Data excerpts
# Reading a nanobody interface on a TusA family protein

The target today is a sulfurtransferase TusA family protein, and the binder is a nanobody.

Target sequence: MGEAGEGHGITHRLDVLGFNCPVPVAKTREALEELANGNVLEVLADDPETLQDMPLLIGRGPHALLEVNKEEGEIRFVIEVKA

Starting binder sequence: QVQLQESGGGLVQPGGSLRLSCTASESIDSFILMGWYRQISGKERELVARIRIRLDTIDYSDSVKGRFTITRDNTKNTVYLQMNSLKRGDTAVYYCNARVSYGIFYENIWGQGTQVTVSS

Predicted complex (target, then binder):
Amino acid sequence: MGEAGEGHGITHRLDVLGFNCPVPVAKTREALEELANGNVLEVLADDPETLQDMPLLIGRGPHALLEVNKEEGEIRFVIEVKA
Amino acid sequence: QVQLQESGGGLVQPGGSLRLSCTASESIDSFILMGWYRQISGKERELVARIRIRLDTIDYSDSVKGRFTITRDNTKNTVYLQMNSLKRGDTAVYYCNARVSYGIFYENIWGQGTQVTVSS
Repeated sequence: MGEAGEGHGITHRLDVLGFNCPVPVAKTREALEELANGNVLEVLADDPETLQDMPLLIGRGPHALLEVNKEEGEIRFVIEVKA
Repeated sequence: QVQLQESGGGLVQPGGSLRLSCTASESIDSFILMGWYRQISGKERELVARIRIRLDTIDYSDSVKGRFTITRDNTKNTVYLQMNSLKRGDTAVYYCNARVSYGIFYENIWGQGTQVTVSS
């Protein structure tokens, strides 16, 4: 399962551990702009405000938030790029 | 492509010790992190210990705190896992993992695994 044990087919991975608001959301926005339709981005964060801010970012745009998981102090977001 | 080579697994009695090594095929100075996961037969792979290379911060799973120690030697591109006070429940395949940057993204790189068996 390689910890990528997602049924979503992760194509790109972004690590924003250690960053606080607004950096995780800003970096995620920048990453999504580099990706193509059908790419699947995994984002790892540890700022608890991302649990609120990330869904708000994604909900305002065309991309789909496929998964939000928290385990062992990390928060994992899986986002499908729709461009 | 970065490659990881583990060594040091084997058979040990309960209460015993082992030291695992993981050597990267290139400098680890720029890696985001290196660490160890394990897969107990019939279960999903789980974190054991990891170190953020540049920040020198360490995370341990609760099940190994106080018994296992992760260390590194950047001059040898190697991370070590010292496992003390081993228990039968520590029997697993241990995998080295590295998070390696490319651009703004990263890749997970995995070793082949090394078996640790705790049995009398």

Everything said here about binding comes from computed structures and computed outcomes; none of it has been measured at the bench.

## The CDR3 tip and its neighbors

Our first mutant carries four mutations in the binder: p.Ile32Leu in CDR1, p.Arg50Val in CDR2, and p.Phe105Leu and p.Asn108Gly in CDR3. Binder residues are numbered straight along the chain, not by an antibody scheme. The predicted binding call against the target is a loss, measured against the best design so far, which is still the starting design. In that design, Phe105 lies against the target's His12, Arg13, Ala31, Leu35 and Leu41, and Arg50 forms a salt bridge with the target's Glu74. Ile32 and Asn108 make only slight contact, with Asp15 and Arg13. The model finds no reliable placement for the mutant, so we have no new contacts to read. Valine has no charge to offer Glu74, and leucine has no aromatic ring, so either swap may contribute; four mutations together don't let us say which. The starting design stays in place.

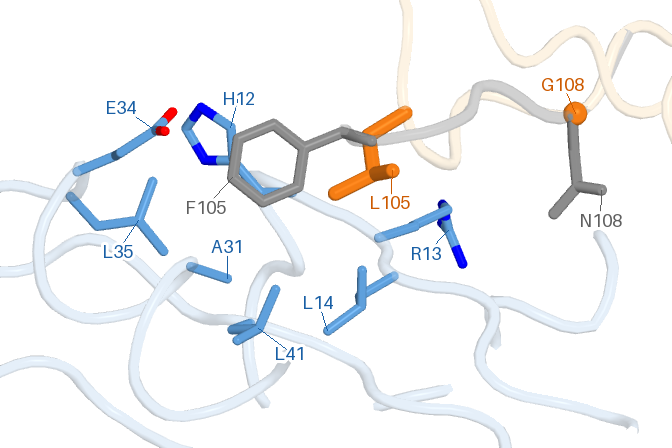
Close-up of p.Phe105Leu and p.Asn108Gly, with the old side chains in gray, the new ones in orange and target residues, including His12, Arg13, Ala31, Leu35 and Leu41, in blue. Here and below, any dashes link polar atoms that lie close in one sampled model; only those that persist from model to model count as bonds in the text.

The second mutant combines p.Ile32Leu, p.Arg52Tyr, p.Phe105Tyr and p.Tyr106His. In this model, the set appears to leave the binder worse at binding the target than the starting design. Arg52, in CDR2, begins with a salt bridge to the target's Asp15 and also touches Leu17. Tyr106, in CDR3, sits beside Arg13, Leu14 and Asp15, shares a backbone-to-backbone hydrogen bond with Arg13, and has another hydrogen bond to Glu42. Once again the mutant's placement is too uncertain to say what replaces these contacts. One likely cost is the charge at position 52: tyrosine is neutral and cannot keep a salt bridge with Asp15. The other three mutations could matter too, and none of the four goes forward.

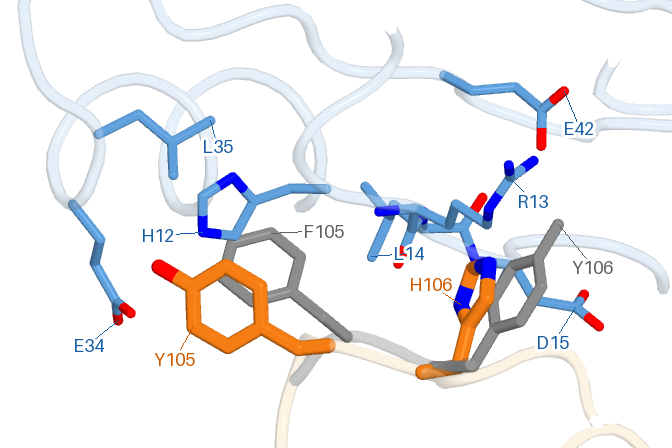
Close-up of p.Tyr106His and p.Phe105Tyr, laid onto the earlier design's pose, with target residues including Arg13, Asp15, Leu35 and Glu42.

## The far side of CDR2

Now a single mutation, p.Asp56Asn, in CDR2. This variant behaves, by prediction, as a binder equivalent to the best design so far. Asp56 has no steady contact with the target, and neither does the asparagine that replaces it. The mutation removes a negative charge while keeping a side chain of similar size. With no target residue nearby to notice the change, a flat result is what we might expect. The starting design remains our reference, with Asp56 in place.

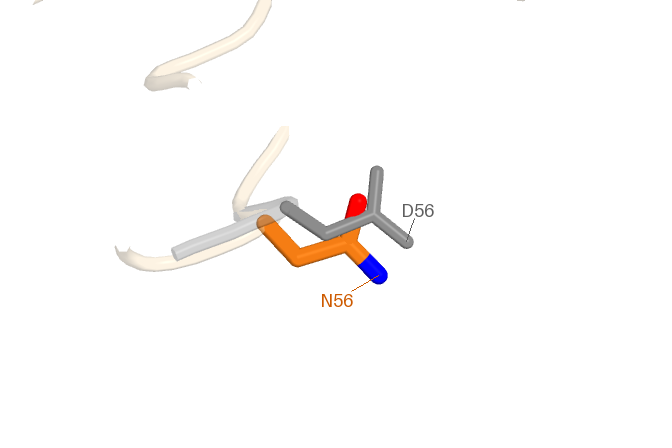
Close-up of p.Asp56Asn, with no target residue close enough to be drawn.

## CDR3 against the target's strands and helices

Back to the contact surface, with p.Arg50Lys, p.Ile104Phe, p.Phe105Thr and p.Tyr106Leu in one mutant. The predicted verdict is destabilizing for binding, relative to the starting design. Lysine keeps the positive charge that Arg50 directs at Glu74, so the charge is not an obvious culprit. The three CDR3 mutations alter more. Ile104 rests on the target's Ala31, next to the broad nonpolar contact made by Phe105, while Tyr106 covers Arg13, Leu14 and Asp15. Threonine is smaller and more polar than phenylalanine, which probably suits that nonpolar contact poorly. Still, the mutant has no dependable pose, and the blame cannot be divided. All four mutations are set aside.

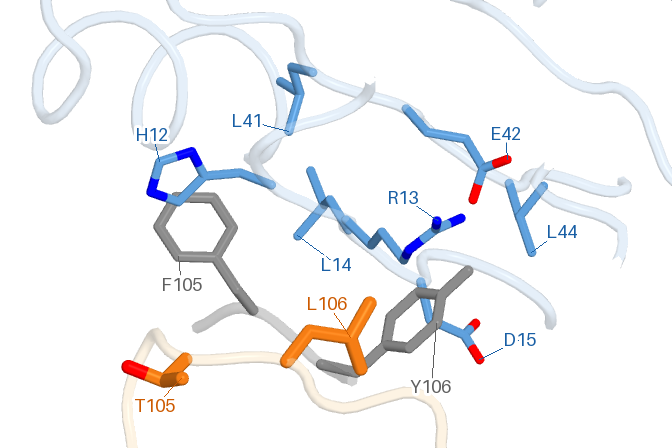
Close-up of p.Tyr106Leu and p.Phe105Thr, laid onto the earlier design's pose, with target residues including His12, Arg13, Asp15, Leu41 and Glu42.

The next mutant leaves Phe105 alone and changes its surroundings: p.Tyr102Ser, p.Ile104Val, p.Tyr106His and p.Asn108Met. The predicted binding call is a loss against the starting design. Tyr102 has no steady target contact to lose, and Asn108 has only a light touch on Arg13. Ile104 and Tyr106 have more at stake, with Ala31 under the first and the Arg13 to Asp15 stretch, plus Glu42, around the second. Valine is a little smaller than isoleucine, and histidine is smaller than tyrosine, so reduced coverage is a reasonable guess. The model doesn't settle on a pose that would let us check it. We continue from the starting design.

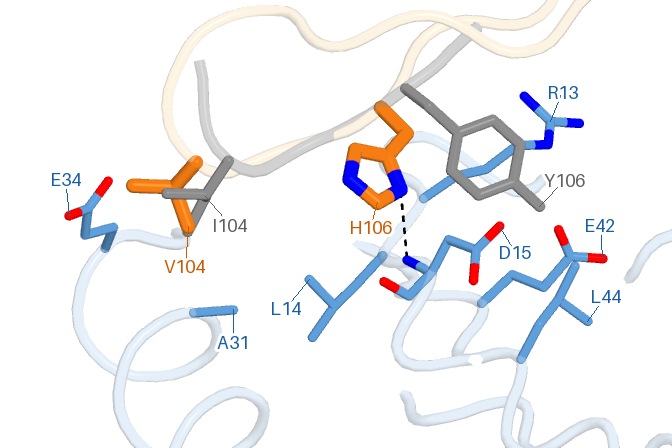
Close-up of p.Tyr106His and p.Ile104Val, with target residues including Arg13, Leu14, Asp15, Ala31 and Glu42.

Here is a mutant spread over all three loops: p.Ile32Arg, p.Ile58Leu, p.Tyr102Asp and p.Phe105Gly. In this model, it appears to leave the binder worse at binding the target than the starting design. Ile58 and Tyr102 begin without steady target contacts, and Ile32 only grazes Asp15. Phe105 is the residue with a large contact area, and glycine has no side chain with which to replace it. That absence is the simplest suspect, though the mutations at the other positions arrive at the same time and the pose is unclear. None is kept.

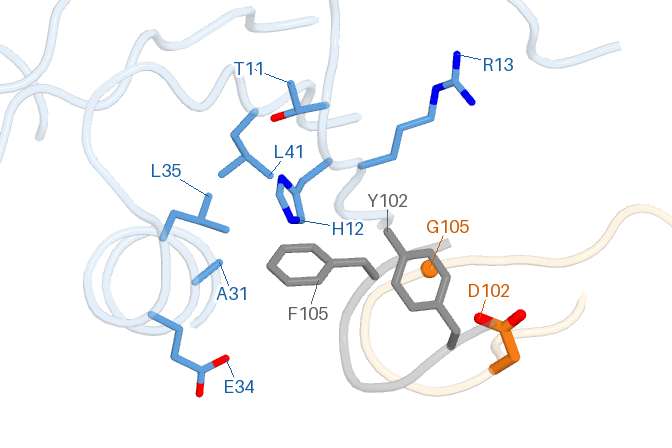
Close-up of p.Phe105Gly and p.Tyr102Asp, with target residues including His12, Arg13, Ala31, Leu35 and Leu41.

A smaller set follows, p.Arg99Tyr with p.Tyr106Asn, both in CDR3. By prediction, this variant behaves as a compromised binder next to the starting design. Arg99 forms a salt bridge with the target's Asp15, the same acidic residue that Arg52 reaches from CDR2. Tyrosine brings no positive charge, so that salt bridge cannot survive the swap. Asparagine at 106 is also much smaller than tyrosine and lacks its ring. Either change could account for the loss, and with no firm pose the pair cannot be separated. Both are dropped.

Required action: Exact copy, pictures excluded: every line above from the one containing "Close-up of p.Tyr106His and p.Phe105Tyr, laid" to the one containing "## CDR3 against", inclusive, and nothing more.

Exercise response:
Close-up of p.Tyr106His and p.Phe105Tyr, laid onto the earlier design's pose, with target residues including Arg13, Asp15, Leu35 and Glu42.

## The far side of CDR2

Now a single mutation, p.Asp56Asn, in CDR2. This variant behaves, by prediction, as a binder equivalent to the best design so far. Asp56 has no steady contact with the target, and neither does the asparagine that replaces it. The mutation removes a negative charge while keeping a side chain of similar size. With no target residue nearby to notice the change, a flat result is what we might expect. The starting design remains our reference, with Asp56 in place.

Close-up of p.Asp56Asn, with no target residue close enough to be drawn.

## CDR3 against the target's strands and helices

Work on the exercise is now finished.